F1 frontline

Although the first few Grands Prix painted a picture of continuing Mercedes domination, things are afoot that will probably make this a far less one-sided season than those of 2014 or ’15. An inopportunely timed safety car might well have cost Ferrari victory in Melbourne, a Kimi Räikkönen startline error maybe lost it another in Bahrain. Then there’s Red Bull. Here’s an observation made by Williams’ Pat Symonds: “We can see from GPS just how staggeringly quick the Red Bull is in slow corners – definitely faster than the Mercedes.” 

While it’s true that the Merc’s aero excels in the higher speed sections and has a superb spread throughout the speed range, it’s probably also true that its power unit superiority is playing the largest part in keeping it ahead of Red Bull.
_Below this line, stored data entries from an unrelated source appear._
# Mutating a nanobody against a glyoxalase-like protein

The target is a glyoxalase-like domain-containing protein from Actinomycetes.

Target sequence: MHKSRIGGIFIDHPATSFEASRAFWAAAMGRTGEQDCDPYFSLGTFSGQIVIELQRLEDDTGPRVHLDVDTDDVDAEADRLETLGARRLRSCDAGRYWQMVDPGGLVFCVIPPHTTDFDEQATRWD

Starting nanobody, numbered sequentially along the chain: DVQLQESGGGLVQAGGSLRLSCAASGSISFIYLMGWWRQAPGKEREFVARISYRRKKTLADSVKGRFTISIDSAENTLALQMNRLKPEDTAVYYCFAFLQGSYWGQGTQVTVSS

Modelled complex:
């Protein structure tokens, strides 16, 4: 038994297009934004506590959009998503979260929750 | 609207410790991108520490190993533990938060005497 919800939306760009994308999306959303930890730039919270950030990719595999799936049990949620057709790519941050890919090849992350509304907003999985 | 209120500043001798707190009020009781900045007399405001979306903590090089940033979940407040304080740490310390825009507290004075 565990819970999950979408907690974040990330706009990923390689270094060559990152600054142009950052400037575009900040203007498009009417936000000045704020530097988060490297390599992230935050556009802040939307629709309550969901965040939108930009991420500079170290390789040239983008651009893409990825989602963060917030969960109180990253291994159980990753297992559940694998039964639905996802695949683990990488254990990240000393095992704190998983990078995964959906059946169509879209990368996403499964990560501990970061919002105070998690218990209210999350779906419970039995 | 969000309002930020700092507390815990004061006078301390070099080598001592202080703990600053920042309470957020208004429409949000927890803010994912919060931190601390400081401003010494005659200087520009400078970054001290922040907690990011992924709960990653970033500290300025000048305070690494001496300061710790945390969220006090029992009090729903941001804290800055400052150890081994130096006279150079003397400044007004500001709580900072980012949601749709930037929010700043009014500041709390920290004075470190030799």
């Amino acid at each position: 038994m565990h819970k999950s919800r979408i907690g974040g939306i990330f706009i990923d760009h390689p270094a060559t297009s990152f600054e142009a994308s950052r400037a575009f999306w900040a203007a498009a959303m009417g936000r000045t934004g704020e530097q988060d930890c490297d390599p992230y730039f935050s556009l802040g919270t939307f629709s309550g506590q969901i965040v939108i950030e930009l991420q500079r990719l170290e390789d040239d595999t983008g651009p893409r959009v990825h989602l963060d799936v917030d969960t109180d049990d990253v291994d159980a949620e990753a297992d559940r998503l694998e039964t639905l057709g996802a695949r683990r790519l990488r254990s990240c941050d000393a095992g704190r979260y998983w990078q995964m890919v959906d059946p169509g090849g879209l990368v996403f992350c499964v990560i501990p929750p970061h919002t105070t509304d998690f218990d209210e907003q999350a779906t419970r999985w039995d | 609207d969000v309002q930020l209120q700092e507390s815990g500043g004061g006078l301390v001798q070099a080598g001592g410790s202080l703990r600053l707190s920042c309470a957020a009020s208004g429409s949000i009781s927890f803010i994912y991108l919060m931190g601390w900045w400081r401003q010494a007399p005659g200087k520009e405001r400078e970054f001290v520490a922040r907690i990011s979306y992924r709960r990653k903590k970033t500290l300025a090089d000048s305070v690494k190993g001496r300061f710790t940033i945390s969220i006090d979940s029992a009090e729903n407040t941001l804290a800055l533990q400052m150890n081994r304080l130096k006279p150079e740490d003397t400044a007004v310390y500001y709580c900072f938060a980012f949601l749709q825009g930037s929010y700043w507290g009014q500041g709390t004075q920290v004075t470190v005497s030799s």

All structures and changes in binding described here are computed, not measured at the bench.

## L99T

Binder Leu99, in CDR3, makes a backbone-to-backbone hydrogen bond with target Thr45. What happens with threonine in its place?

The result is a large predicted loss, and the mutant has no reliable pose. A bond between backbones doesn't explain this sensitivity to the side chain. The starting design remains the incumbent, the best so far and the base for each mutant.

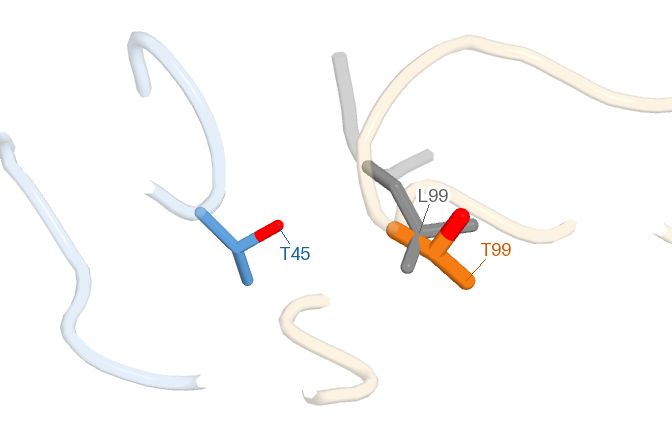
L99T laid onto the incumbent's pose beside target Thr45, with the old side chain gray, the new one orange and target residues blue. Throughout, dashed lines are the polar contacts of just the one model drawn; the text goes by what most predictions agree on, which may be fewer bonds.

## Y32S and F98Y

That has also been so for each of the past couple of seasons, but the difference this time is that there is genuine excitement about what Renault Sport is set to deliver in time for Canada. An extra 30bhp on top of a similar gain made over the winter should put the TAG-labelled motor within 20bhp of the Merc (assuming the latter is not about to make another big jump), and with perhaps more to come. That should get Red Bull somewhere very close to performance parity – and the prospect of three teams fighting over race wins in the season’s second half seems realistic. 

As the hybrid formula matures, so the performance is beginning to converge, as would be expected. But the process has needed some help, such was the enormous lead Mercedes HPP established at the first time of asking. 

‘Convergence’ is one of the four objectives set by the FIA to the engine manufacturers (along with price reduction, guaranteed supply and an increase in noise). They have to agree a way between themselves of limiting the difference between them to no more than two per cent by 2018. Based upon the current Mercedes – believed to be topping out at about 960bhp – that would mean the least powerful having a deficit of no more than 19bhp. In other words, about where Renault is set to arrive at in Canada. As things stand, from Canada onwards only Honda will not be within the convergence limit set for ’18, but it might well have arrived there by later this season.  

It raises the question why an artificial limit is needed at all. Is turning the engines back to the status of plug-in components that don’t have the potential to make a difference – as was the case in the engine-frozen V8 era – really what we want to see? Is the idea of a bunch of manufacturers getting around a table to make sure they all have engines as good as each other really what a sporting competition should be? Even before we arrive at the convergence requirement, there will be a freeze on a key part of the hybrid technology. Neither batteries nor ERS components will be allowed to be any smaller than the best of the current units – thereby ending a key area of technology gain.

In getting to within sniffing distance of Mercedes power, one of the key breakthroughs made by Ferrari last year – and believed to be what’s behind the big improvement in the upcoming Renault – was the adoption of trick new combustion technology. In the case of Ferrari at least, this
has come from ‘turbulent jet ignition’, a new technology separating combustion into a pre-chamber and main chamber that allows huge efficiency gains. When applied to road cars it promises to deliver diesel economy in a petrol engine. When applied to F1 it makes a much bigger bang. It’s clear there has been some cross-pollination of ideas – with Mercedes said to have provided help to its rivals. 

But rather than require everyone to be equal by regulation– and thus taking a fascinating dimension out of a multi-dimensional competition – what about requiring every engine manufacturer to make its engine available for inspection to an engineering body at the end of each season, with the results made public in a paper? That way, the technology would spread and we would be able to explain to the world at large just how these fantastic leaps are being made – rather than desperately trying to eke out secrets from competitive engineers. 

We presently have a closed shop sharing secrets with each other but keeping out everybody else, which is surely the worst of both worlds.